**RECORDS FOR THE TASK**
***
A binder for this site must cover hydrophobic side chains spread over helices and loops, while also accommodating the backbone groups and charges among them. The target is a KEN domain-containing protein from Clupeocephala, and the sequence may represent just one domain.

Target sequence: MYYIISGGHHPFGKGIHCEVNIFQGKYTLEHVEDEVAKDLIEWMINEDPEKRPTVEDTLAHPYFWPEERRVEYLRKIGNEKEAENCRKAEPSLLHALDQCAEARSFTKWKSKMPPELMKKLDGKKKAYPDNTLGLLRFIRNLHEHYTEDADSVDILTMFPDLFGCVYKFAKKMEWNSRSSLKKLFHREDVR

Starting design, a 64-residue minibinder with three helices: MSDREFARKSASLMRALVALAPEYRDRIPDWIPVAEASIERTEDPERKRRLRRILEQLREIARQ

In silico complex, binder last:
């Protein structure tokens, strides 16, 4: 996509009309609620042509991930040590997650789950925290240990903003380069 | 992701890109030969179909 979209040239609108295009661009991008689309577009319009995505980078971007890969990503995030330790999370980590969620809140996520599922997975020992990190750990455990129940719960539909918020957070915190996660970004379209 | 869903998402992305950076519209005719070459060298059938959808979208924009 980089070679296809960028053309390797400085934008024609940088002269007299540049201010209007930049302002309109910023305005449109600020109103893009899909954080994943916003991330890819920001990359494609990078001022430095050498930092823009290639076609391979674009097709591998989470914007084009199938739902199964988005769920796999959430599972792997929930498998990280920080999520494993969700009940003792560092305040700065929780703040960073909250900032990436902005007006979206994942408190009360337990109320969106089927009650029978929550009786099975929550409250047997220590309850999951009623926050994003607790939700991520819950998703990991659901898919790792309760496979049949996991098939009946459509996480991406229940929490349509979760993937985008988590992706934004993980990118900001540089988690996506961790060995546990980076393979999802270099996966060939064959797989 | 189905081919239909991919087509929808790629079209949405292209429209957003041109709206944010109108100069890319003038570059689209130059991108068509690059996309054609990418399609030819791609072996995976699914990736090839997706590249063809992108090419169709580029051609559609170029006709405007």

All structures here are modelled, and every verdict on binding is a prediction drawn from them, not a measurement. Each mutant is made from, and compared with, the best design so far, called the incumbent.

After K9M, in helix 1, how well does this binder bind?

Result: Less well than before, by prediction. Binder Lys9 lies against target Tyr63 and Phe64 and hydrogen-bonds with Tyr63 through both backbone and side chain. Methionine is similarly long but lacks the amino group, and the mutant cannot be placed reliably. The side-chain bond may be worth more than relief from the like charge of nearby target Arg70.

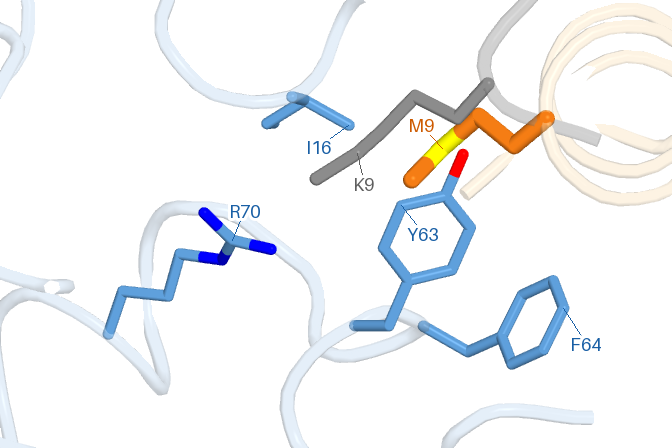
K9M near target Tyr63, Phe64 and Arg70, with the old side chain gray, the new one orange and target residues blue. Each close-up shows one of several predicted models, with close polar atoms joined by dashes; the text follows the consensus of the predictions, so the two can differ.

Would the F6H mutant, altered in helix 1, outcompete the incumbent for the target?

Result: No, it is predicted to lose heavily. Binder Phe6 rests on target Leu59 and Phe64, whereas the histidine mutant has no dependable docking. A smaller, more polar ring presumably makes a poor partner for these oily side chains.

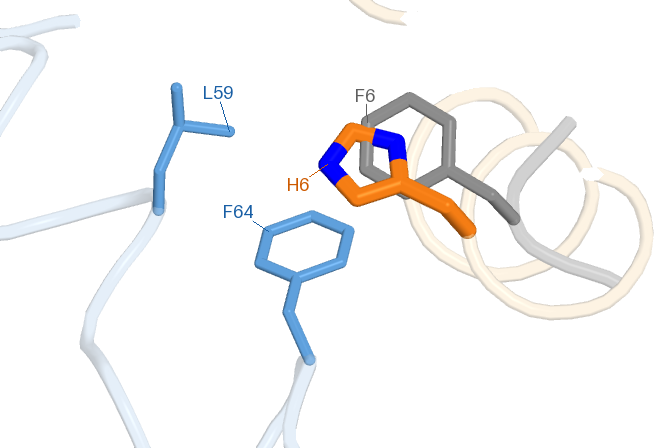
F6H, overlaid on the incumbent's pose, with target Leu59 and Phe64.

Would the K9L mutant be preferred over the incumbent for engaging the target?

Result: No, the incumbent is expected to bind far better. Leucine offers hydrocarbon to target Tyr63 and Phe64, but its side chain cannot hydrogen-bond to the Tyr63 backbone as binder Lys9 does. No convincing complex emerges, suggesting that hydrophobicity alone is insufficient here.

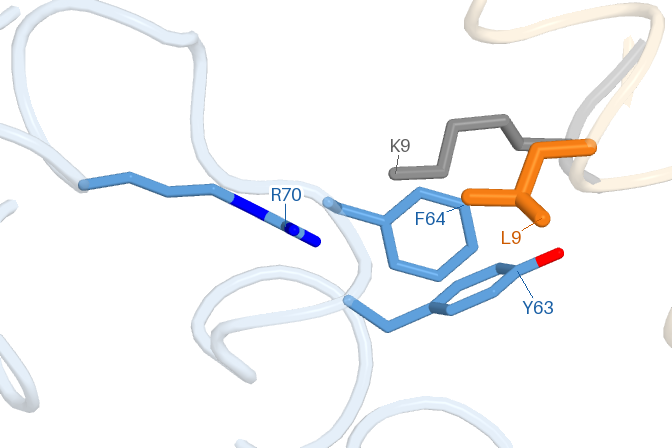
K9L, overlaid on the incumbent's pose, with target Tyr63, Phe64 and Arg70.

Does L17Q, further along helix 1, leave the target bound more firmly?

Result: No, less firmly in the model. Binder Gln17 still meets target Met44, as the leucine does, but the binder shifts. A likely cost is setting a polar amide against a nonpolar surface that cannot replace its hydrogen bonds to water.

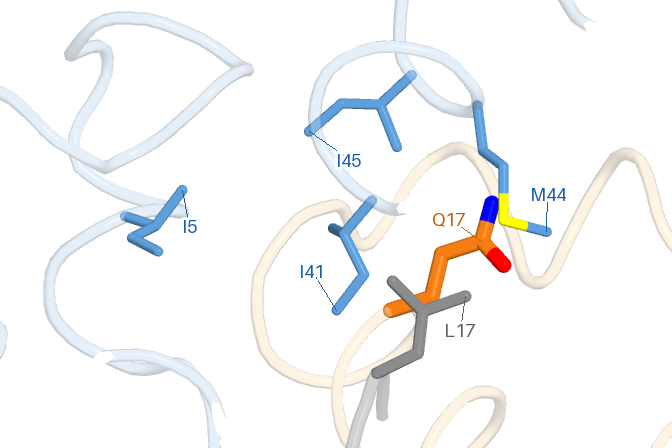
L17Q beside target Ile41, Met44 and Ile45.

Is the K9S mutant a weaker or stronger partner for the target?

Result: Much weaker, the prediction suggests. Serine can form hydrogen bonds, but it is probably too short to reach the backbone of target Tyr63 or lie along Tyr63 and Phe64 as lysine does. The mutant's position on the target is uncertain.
***
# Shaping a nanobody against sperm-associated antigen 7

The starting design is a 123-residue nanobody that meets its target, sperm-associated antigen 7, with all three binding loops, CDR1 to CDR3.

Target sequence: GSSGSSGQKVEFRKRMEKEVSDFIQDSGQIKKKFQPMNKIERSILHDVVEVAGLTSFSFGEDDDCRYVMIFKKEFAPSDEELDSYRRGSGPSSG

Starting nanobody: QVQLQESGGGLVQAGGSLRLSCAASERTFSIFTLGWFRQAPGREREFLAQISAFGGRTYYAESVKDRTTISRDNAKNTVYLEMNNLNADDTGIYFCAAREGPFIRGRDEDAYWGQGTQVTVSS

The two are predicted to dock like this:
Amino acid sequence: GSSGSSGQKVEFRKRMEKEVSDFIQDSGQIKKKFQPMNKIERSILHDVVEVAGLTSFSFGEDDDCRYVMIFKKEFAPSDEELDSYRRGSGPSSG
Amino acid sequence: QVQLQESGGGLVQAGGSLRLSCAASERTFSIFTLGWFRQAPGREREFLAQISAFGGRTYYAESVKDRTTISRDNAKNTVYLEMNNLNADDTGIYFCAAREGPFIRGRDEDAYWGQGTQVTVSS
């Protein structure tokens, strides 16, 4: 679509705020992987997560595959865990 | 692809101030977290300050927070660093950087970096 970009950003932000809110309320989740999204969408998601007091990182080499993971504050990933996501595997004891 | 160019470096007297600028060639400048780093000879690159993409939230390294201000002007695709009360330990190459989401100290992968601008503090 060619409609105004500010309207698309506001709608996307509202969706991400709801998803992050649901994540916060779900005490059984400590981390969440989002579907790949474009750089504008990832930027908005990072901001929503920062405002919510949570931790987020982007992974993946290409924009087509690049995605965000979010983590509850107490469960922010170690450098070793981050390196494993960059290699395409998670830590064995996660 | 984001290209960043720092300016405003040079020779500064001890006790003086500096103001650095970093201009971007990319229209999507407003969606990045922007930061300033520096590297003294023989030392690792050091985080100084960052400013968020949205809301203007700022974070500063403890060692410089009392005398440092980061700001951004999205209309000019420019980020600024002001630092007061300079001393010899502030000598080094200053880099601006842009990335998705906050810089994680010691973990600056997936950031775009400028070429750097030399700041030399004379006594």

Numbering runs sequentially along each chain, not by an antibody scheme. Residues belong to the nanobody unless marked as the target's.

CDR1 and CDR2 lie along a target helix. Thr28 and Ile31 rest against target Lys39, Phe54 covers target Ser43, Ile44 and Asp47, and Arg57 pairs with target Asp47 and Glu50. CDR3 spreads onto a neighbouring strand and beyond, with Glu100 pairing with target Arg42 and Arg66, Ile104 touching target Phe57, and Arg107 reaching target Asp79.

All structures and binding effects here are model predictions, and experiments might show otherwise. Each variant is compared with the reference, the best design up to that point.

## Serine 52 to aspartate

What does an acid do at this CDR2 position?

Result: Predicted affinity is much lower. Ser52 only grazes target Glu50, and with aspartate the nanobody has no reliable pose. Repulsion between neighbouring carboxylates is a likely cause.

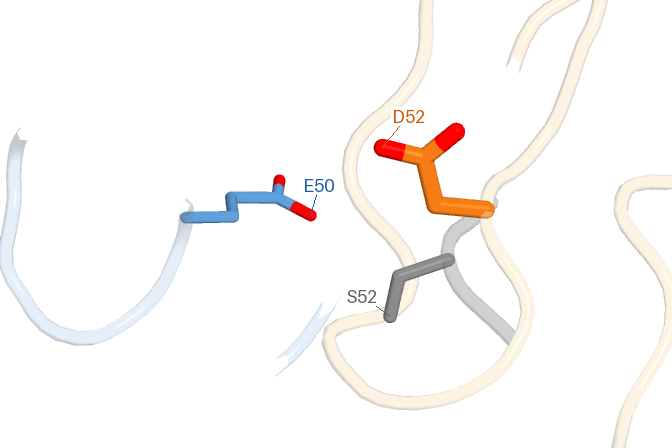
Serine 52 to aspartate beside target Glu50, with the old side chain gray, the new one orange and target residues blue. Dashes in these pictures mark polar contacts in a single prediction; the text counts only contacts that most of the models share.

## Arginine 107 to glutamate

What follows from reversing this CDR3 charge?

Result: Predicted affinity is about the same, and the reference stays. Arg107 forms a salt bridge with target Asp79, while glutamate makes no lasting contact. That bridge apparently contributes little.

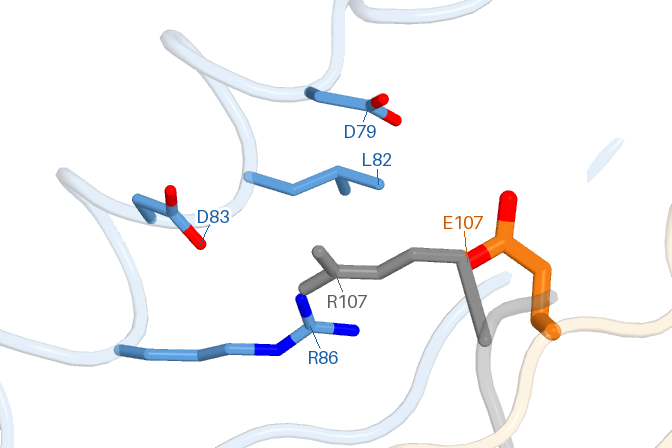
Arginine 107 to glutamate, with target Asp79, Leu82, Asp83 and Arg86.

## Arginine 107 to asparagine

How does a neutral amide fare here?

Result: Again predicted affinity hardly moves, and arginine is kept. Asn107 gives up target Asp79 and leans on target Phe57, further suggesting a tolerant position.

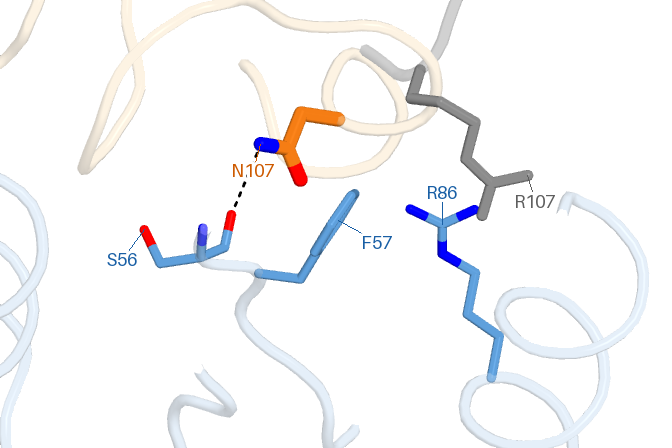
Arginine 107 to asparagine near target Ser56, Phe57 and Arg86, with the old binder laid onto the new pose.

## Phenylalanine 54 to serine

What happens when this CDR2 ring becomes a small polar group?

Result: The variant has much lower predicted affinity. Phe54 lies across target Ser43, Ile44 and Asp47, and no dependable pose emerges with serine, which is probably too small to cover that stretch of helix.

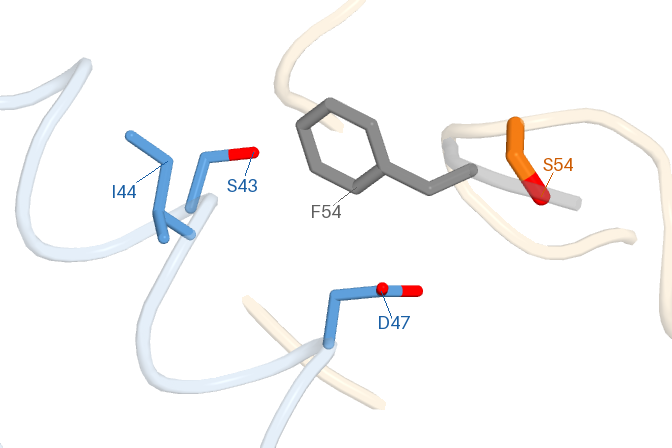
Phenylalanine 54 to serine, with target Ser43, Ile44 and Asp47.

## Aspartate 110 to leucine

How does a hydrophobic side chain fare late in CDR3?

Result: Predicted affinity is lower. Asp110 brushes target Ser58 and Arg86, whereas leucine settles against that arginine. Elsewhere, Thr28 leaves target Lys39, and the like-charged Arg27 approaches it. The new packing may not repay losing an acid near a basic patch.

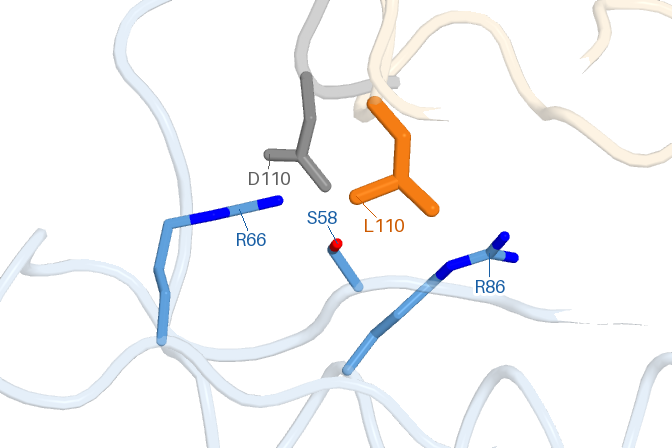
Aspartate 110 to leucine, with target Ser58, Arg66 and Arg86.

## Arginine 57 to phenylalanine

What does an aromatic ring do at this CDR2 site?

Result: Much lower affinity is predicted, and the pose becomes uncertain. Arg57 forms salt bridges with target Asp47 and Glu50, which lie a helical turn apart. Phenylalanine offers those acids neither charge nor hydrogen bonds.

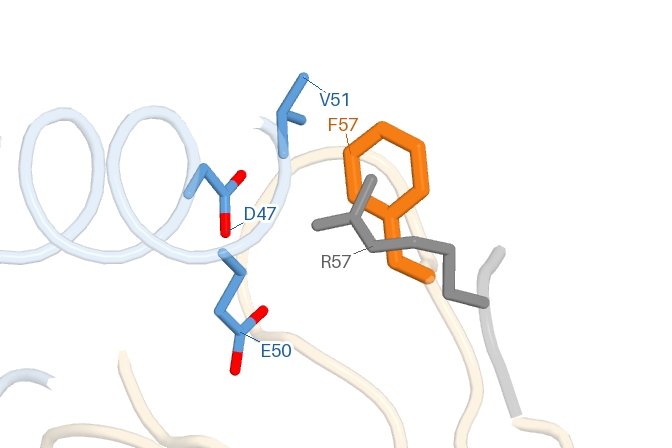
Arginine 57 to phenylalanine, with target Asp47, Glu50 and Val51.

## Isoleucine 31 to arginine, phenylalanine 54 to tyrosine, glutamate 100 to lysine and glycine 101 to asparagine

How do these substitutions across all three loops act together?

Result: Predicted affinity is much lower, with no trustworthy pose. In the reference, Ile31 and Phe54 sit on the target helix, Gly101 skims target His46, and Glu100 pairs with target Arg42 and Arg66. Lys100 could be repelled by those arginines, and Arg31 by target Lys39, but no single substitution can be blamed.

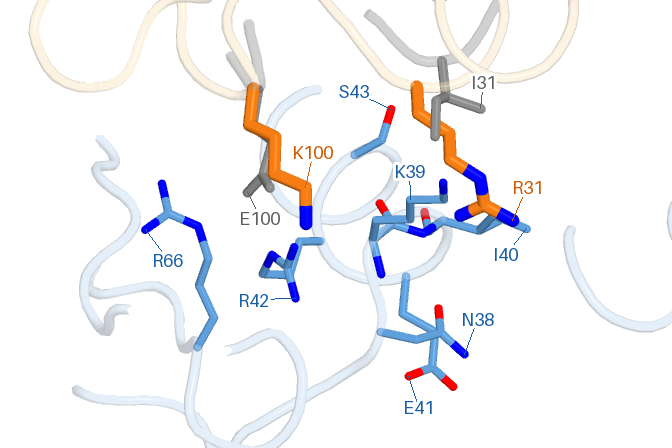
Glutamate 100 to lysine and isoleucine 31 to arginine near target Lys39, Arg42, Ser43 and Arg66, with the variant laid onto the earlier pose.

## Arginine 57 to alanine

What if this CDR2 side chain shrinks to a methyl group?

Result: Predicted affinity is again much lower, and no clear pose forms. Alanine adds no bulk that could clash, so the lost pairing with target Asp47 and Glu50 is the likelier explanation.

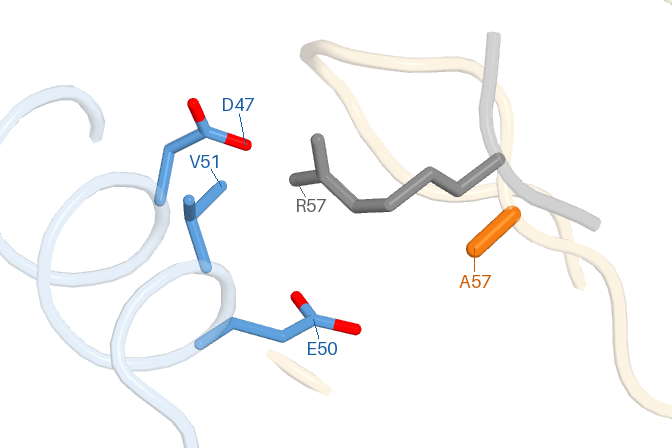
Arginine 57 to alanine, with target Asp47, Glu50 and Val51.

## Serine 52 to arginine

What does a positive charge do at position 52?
***
**WHAT TO WORK ON**
When you reach the line in the material above that holds "A binder for", begin reproducing lines exactly, and stop after the line that holds "In silico complex, binder".

**ANSWER**
A binder for this site must cover hydrophobic side chains spread over helices and loops, while also accommodating the backbone groups and charges among them. The target is a KEN domain-containing protein from Clupeocephala, and the sequence may represent just one domain.

Target sequence: MYYIISGGHHPFGKGIHCEVNIFQGKYTLEHVEDEVAKDLIEWMINEDPEKRPTVEDTLAHPYFWPEERRVEYLRKIGNEKEAENCRKAEPSLLHALDQCAEARSFTKWKSKMPPELMKKLDGKKKAYPDNTLGLLRFIRNLHEHYTEDADSVDILTMFPDLFGCVYKFAKKMEWNSRSSLKKLFHREDVR

Starting design, a 64-residue minibinder with three helices: MSDREFARKSASLMRALVALAPEYRDRIPDWIPVAEASIERTEDPERKRRLRRILEQLREIARQ

In silico complex, binder last:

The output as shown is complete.